I was just about to post this (helpfully labelled) scorpion from the Ortus sanitatis, so not only are you not bothering me, you actually have pretty great timing!
Amazingly, not the least threatening scorpion illustration I’ve encountered, an honour which goes to these little guys:
[British Library, Harley MS 3244, fol. 64r]
Fact-wise, Edward Topsell provides a wealth of information about scorpions in his Historie of Serpents:
- Scorpions come in 7 flavours: white, reddish, pale, greenish, blackish-pale, Crab & honey.
- The association with crabs is so strong that Pliny says scorpions are born whenever a crab dies and washes up on a beach.
- In fact, it’s so easy to generate a scorpion that they also grow from rot, crocodile eggs, basil, the brains of people who smell too much basil, dead basilisks & “corrupt” rainwater.
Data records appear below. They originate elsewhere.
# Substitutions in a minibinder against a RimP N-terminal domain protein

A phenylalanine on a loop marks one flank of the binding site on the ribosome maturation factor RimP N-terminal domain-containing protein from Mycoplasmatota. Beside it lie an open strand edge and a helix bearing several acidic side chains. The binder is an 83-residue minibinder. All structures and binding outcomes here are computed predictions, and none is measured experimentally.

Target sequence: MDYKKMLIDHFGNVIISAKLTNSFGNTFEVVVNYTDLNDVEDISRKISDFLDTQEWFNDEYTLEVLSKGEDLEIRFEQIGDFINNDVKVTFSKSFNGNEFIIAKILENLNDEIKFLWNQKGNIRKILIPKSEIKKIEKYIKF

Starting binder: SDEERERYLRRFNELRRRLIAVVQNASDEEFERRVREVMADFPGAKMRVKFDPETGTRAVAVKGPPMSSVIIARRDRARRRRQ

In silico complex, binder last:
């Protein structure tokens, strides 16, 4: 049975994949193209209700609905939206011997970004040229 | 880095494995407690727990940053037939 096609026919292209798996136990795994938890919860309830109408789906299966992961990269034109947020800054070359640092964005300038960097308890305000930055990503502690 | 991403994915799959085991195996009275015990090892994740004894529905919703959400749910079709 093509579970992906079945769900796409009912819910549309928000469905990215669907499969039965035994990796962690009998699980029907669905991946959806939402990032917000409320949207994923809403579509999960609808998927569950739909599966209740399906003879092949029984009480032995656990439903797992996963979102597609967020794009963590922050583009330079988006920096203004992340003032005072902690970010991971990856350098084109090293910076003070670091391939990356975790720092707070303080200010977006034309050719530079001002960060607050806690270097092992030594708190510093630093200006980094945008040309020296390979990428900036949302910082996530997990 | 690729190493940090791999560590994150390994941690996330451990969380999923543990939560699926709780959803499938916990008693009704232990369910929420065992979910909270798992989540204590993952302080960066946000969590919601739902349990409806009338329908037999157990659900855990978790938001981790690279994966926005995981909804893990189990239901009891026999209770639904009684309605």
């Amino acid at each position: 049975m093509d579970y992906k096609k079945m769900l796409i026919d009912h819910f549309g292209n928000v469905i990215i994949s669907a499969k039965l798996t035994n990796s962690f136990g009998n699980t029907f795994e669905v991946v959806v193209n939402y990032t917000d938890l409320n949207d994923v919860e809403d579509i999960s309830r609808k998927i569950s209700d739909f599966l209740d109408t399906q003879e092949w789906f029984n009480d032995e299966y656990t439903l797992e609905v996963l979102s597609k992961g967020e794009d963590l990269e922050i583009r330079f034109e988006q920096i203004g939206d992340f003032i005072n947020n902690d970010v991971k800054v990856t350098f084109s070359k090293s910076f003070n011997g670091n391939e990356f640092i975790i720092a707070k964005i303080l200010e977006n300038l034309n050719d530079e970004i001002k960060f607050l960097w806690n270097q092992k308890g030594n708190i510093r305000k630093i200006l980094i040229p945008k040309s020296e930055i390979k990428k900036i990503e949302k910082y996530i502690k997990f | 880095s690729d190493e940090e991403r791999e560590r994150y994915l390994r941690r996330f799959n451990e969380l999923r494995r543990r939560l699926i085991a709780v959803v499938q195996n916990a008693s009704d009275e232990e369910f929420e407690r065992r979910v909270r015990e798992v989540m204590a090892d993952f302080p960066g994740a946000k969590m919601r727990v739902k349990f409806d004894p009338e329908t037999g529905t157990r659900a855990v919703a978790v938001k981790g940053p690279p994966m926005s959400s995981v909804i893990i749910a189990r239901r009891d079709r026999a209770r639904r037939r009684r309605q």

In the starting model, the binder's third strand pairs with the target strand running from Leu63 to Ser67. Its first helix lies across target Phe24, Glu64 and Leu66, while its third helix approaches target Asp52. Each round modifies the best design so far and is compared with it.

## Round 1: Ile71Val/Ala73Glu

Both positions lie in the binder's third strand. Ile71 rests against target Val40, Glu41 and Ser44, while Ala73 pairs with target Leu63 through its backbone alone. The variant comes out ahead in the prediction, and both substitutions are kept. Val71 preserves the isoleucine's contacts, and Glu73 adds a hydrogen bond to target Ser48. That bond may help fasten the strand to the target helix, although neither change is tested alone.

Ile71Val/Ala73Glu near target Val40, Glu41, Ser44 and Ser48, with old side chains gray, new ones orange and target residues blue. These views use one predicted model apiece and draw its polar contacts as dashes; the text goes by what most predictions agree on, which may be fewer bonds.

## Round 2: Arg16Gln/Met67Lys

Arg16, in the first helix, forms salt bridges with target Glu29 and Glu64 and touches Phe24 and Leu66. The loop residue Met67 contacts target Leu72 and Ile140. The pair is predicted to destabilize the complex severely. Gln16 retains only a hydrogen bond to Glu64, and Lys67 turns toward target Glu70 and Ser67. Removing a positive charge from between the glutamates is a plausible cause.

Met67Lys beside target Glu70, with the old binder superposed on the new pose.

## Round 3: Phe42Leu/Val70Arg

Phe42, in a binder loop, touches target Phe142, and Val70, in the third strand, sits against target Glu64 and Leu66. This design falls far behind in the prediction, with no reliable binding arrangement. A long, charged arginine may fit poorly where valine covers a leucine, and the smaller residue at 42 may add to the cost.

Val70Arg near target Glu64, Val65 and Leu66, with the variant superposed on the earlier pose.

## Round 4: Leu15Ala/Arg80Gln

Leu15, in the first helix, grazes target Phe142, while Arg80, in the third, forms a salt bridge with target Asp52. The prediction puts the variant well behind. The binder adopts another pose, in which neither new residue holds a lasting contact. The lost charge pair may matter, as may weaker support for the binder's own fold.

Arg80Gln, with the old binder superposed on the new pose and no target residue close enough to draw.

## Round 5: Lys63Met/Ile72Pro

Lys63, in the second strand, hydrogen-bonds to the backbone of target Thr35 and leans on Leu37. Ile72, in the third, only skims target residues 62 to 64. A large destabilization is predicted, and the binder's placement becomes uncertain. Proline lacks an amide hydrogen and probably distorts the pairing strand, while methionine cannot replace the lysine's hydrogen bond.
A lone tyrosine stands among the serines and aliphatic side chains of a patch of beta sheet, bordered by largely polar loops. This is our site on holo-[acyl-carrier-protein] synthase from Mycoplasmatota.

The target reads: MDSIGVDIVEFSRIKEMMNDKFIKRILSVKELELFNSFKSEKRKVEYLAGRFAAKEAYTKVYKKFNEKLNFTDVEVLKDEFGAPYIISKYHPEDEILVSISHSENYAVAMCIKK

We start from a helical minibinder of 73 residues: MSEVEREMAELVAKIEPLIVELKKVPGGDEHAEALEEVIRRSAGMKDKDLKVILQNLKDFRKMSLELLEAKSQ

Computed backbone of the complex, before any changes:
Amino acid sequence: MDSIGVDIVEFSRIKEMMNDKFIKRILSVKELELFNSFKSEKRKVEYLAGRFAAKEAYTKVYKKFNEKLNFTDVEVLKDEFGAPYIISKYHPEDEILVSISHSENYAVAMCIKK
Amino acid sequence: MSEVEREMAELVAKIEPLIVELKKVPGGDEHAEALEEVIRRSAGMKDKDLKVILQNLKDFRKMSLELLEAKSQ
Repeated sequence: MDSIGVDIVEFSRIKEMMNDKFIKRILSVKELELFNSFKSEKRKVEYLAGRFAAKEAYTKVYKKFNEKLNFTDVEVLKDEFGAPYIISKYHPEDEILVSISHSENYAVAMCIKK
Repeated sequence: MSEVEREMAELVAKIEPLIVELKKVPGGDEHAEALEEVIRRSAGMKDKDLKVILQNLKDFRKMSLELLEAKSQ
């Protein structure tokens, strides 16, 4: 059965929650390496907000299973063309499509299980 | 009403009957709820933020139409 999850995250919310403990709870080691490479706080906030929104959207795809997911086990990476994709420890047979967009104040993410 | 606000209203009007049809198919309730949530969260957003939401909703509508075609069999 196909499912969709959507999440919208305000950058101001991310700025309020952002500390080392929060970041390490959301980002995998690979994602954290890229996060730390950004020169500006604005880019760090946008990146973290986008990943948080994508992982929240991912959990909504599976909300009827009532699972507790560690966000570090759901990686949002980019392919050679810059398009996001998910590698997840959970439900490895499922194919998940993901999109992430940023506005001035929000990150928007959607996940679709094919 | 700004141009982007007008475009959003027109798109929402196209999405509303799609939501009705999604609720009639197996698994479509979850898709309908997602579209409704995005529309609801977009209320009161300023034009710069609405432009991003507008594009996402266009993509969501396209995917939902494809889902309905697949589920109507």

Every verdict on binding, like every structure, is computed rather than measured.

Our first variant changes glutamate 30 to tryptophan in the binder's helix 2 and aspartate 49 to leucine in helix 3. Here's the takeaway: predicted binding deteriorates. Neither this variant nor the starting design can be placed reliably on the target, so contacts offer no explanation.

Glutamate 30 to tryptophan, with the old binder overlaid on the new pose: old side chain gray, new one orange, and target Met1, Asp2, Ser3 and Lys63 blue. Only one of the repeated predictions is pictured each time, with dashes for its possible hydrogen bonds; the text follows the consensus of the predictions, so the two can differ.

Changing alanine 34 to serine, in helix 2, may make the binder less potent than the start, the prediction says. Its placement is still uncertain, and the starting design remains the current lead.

- A scorpion’s greatest joy in life is to wash itself all over with its tongue and then roll around in clean linen:
[They have also tongues, wherewithall they use often to lick and smooth over their own bodies. And seeing of all other things they love fresh and clean linnen, whereinto they insinuate, and wrap themselves when they can come unto it, then also first of all they cleanse their whole bodies all over with their tongues, and next to their flesh put on this clean linnen, as a man would put on a shirt.]